§ **TASK GOAL**
For every entry that follows, return the words exactly and omit any picture.

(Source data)
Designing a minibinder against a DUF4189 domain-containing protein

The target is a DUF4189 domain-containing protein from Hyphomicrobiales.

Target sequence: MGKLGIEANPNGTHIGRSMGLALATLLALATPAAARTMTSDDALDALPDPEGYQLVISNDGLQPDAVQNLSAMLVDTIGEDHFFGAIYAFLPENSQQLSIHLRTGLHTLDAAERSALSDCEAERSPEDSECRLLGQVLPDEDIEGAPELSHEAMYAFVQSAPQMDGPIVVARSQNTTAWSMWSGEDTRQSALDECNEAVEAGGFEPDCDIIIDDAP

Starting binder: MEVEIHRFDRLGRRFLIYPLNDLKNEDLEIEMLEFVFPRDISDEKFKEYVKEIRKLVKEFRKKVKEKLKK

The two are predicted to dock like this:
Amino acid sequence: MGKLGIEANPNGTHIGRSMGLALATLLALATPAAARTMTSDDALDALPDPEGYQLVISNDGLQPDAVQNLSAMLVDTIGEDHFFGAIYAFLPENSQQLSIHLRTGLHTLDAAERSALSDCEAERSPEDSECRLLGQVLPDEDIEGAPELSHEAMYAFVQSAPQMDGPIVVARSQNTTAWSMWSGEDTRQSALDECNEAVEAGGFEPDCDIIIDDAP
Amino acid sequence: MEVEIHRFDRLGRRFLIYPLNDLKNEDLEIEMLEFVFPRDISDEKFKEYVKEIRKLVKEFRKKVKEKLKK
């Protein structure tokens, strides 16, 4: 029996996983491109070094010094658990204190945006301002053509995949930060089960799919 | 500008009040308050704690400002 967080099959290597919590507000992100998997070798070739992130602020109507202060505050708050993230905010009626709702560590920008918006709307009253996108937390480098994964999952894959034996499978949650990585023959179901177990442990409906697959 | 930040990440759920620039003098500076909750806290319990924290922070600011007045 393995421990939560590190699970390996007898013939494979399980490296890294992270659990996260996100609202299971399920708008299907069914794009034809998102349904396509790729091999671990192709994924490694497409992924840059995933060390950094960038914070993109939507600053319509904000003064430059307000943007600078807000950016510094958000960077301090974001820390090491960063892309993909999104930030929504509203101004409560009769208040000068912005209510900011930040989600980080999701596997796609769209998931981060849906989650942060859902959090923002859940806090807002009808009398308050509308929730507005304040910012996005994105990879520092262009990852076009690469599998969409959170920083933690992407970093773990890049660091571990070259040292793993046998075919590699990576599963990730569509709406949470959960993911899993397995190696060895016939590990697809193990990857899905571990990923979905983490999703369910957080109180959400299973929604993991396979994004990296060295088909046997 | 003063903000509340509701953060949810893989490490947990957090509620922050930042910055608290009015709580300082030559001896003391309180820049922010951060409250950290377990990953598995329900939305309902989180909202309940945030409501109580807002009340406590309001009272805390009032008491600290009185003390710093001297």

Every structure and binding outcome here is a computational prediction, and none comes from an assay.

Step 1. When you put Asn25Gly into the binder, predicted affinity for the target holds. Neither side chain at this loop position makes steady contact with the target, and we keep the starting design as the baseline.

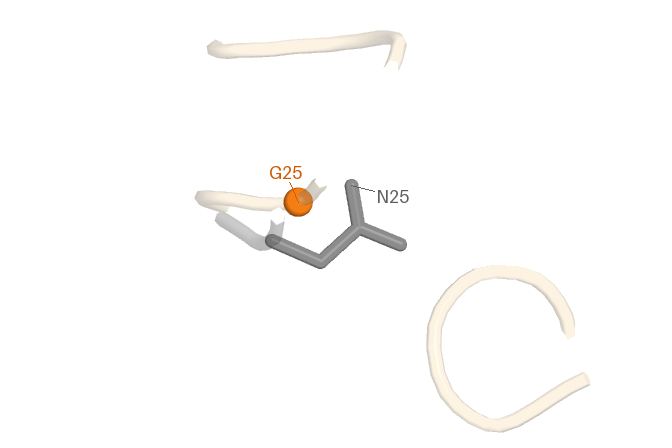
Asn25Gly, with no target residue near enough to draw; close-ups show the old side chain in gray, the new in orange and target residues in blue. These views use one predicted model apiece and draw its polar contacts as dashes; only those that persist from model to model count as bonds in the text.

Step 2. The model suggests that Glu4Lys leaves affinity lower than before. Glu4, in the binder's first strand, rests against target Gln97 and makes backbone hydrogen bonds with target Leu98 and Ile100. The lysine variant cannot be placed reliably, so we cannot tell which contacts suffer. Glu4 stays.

§ **RESULT OF THE EXERCISE**
Designing a minibinder against a DUF4189 domain-containing protein

The target is a DUF4189 domain-containing protein from Hyphomicrobiales.

Target sequence: MGKLGIEANPNGTHIGRSMGLALATLLALATPAAARTMTSDDALDALPDPEGYQLVISNDGLQPDAVQNLSAMLVDTIGEDHFFGAIYAFLPENSQQLSIHLRTGLHTLDAAERSALSDCEAERSPEDSECRLLGQVLPDEDIEGAPELSHEAMYAFVQSAPQMDGPIVVARSQNTTAWSMWSGEDTRQSALDECNEAVEAGGFEPDCDIIIDDAP

Starting binder: MEVEIHRFDRLGRRFLIYPLNDLKNEDLEIEMLEFVFPRDISDEKFKEYVKEIRKLVKEFRKKVKEKLKK

The two are predicted to dock like this:
Amino acid sequence: MGKLGIEANPNGTHIGRSMGLALATLLALATPAAARTMTSDDALDALPDPEGYQLVISNDGLQPDAVQNLSAMLVDTIGEDHFFGAIYAFLPENSQQLSIHLRTGLHTLDAAERSALSDCEAERSPEDSECRLLGQVLPDEDIEGAPELSHEAMYAFVQSAPQMDGPIVVARSQNTTAWSMWSGEDTRQSALDECNEAVEAGGFEPDCDIIIDDAP
Amino acid sequence: MEVEIHRFDRLGRRFLIYPLNDLKNEDLEIEMLEFVFPRDISDEKFKEYVKEIRKLVKEFRKKVKEKLKK
């Protein structure tokens, strides 16, 4: 029996996983491109070094010094658990204190945006301002053509995949930060089960799919 | 500008009040308050704690400002 967080099959290597919590507000992100998997070798070739992130602020109507202060505050708050993230905010009626709702560590920008918006709307009253996108937390480098994964999952894959034996499978949650990585023959179901177990442990409906697959 | 930040990440759920620039003098500076909750806290319990924290922070600011007045 393995421990939560590190699970390996007898013939494979399980490296890294992270659990996260996100609202299971399920708008299907069914794009034809998102349904396509790729091999671990192709994924490694497409992924840059995933060390950094960038914070993109939507600053319509904000003064430059307000943007600078807000950016510094958000960077301090974001820390090491960063892309993909999104930030929504509203101004409560009769208040000068912005209510900011930040989600980080999701596997796609769209998931981060849906989650942060859902959090923002859940806090807002009808009398308050509308929730507005304040910012996005994105990879520092262009990852076009690469599998969409959170920083933690992407970093773990890049660091571990070259040292793993046998075919590699990576599963990730569509709406949470959960993911899993397995190696060895016939590990697809193990990857899905571990990923979905983490999703369910957080109180959400299973929604993991396979994004990296060295088909046997 | 003063903000509340509701953060949810893989490490947990957090509620922050930042910055608290009015709580300082030559001896003391309180820049922010951060409250950290377990990953598995329900939305309902989180909202309940945030409501109580807002009340406590309001009272805390009032008491600290009185003390710093001297």

Every structure and binding outcome here is a computational prediction, and none comes from an assay.

Step 1. When you put Asn25Gly into the binder, predicted affinity for the target holds. Neither side chain at this loop position makes steady contact with the target, and we keep the starting design as the baseline.

Asn25Gly, with no target residue near enough to draw; close-ups show the old side chain in gray, the new in orange and target residues in blue. These views use one predicted model apiece and draw its polar contacts as dashes; only those that persist from model to model count as bonds in the text.

Step 2. The model suggests that Glu4Lys leaves affinity lower than before. Glu4, in the binder's first strand, rests against target Gln97 and makes backbone hydrogen bonds with target Leu98 and Ile100. The lysine variant cannot be placed reliably, so we cannot tell which contacts suffer. Glu4 stays.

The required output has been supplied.